Dataset excerpts:
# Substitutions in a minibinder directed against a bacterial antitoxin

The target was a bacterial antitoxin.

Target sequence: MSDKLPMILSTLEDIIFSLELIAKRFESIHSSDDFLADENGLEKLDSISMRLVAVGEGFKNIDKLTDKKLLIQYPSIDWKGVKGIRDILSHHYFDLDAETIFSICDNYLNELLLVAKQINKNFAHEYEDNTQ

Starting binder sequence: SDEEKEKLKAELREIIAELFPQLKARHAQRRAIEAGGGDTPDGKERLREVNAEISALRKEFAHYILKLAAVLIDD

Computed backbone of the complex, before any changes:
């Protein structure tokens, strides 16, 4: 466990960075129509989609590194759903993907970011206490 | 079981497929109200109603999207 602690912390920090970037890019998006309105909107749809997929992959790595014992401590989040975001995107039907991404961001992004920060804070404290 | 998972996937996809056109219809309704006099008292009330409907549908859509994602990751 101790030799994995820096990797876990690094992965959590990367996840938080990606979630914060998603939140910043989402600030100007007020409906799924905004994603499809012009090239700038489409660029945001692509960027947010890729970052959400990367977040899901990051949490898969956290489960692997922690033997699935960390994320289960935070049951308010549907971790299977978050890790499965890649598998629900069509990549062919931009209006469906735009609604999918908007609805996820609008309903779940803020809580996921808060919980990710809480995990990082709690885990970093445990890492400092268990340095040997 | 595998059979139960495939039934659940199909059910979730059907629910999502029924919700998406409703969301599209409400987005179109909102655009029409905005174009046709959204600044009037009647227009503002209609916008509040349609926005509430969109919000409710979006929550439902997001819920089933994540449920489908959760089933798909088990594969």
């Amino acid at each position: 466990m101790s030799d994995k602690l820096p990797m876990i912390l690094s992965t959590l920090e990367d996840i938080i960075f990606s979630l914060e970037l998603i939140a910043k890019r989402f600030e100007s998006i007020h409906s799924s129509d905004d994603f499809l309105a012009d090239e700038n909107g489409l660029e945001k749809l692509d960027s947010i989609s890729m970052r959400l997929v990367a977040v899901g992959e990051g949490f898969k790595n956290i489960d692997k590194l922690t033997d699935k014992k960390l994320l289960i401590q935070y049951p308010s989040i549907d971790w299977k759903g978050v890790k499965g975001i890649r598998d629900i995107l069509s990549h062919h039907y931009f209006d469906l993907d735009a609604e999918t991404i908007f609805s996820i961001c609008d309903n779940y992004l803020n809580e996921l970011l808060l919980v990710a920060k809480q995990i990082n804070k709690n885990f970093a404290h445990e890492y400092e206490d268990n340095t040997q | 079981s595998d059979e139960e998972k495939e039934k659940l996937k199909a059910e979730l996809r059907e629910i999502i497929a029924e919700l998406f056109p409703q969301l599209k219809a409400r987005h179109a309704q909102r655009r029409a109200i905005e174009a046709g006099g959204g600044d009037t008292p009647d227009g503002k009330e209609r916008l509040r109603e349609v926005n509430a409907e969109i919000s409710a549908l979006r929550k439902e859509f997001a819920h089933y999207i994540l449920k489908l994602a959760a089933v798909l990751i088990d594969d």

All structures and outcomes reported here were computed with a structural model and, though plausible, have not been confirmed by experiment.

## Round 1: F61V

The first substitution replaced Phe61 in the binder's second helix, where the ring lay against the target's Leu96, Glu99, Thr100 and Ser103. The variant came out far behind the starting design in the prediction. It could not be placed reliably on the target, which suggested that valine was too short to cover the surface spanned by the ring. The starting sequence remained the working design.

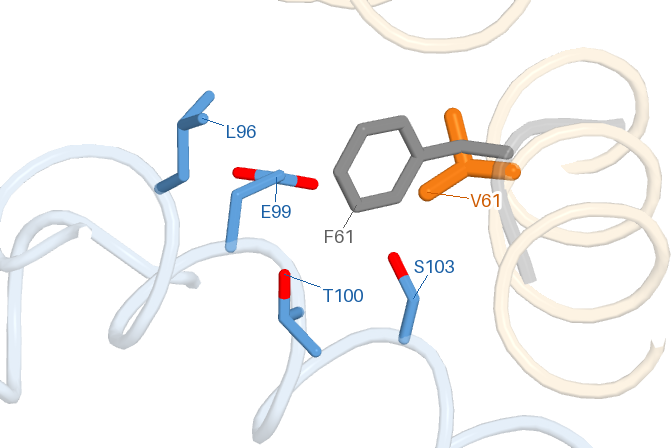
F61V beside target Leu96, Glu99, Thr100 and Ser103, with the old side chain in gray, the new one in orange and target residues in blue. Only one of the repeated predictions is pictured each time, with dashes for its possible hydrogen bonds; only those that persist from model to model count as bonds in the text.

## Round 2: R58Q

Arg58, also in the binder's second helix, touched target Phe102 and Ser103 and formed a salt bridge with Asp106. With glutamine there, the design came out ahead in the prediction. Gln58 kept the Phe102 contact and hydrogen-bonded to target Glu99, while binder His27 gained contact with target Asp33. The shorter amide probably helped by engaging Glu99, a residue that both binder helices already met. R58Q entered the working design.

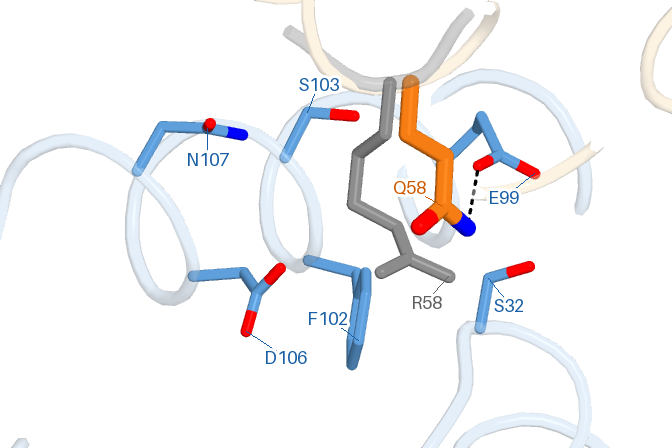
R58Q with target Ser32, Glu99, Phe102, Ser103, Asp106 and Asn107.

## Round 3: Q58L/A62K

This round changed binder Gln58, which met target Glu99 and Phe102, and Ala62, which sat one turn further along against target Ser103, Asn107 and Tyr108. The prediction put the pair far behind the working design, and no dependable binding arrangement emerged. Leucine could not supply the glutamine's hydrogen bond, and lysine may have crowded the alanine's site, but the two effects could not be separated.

• _TASK DIRECTIONS_
All records above are to be printed exactly, minus the pictures they contain.

• _EXPECTED ANSWER_
# Substitutions in a minibinder directed against a bacterial antitoxin

The target was a bacterial antitoxin.

Target sequence: MSDKLPMILSTLEDIIFSLELIAKRFESIHSSDDFLADENGLEKLDSISMRLVAVGEGFKNIDKLTDKKLLIQYPSIDWKGVKGIRDILSHHYFDLDAETIFSICDNYLNELLLVAKQINKNFAHEYEDNTQ

Starting binder sequence: SDEEKEKLKAELREIIAELFPQLKARHAQRRAIEAGGGDTPDGKERLREVNAEISALRKEFAHYILKLAAVLIDD

Computed backbone of the complex, before any changes:
């Protein structure tokens, strides 16, 4: 466990960075129509989609590194759903993907970011206490 | 079981497929109200109603999207 602690912390920090970037890019998006309105909107749809997929992959790595014992401590989040975001995107039907991404961001992004920060804070404290 | 998972996937996809056109219809309704006099008292009330409907549908859509994602990751 101790030799994995820096990797876990690094992965959590990367996840938080990606979630914060998603939140910043989402600030100007007020409906799924905004994603499809012009090239700038489409660029945001692509960027947010890729970052959400990367977040899901990051949490898969956290489960692997922690033997699935960390994320289960935070049951308010549907971790299977978050890790499965890649598998629900069509990549062919931009209006469906735009609604999918908007609805996820609008309903779940803020809580996921808060919980990710809480995990990082709690885990970093445990890492400092268990340095040997 | 595998059979139960495939039934659940199909059910979730059907629910999502029924919700998406409703969301599209409400987005179109909102655009029409905005174009046709959204600044009037009647227009503002209609916008509040349609926005509430969109919000409710979006929550439902997001819920089933994540449920489908959760089933798909088990594969």
């Amino acid at each position: 466990m101790s030799d994995k602690l820096p990797m876990i912390l690094s992965t959590l920090e990367d996840i938080i960075f990606s979630l914060e970037l998603i939140a910043k890019r989402f600030e100007s998006i007020h409906s799924s129509d905004d994603f499809l309105a012009d090239e700038n909107g489409l660029e945001k749809l692509d960027s947010i989609s890729m970052r959400l997929v990367a977040v899901g992959e990051g949490f898969k790595n956290i489960d692997k590194l922690t033997d699935k014992k960390l994320l289960i401590q935070y049951p308010s989040i549907d971790w299977k759903g978050v890790k499965g975001i890649r598998d629900i995107l069509s990549h062919h039907y931009f209006d469906l993907d735009a609604e999918t991404i908007f609805s996820i961001c609008d309903n779940y992004l803020n809580e996921l970011l808060l919980v990710a920060k809480q995990i990082n804070k709690n885990f970093a404290h445990e890492y400092e206490d268990n340095t040997q | 079981s595998d059979e139960e998972k495939e039934k659940l996937k199909a059910e979730l996809r059907e629910i999502i497929a029924e919700l998406f056109p409703q969301l599209k219809a409400r987005h179109a309704q909102r655009r029409a109200i905005e174009a046709g006099g959204g600044d009037t008292p009647d227009g503002k009330e209609r916008l509040r109603e349609v926005n509430a409907e969109i919000s409710a549908l979006r929550k439902e859509f997001a819920h089933y999207i994540l449920k489908l994602a959760a089933v798909l990751i088990d594969d």

All structures and outcomes reported here were computed with a structural model and, though plausible, have not been confirmed by experiment.

## Round 1: F61V

The first substitution replaced Phe61 in the binder's second helix, where the ring lay against the target's Leu96, Glu99, Thr100 and Ser103. The variant came out far behind the starting design in the prediction. It could not be placed reliably on the target, which suggested that valine was too short to cover the surface spanned by the ring. The starting sequence remained the working design.

F61V beside target Leu96, Glu99, Thr100 and Ser103, with the old side chain in gray, the new one in orange and target residues in blue. Only one of the repeated predictions is pictured each time, with dashes for its possible hydrogen bonds; only those that persist from model to model count as bonds in the text.

## Round 2: R58Q

Arg58, also in the binder's second helix, touched target Phe102 and Ser103 and formed a salt bridge with Asp106. With glutamine there, the design came out ahead in the prediction. Gln58 kept the Phe102 contact and hydrogen-bonded to target Glu99, while binder His27 gained contact with target Asp33. The shorter amide probably helped by engaging Glu99, a residue that both binder helices already met. R58Q entered the working design.

R58Q with target Ser32, Glu99, Phe102, Ser103, Asp106 and Asn107.

## Round 3: Q58L/A62K

This round changed binder Gln58, which met target Glu99 and Phe102, and Ala62, which sat one turn further along against target Ser103, Asn107 and Tyr108. The prediction put the pair far behind the working design, and no dependable binding arrangement emerged. Leucine could not supply the glutamine's hydrogen bond, and lysine may have crowded the alanine's site, but the two effects could not be separated.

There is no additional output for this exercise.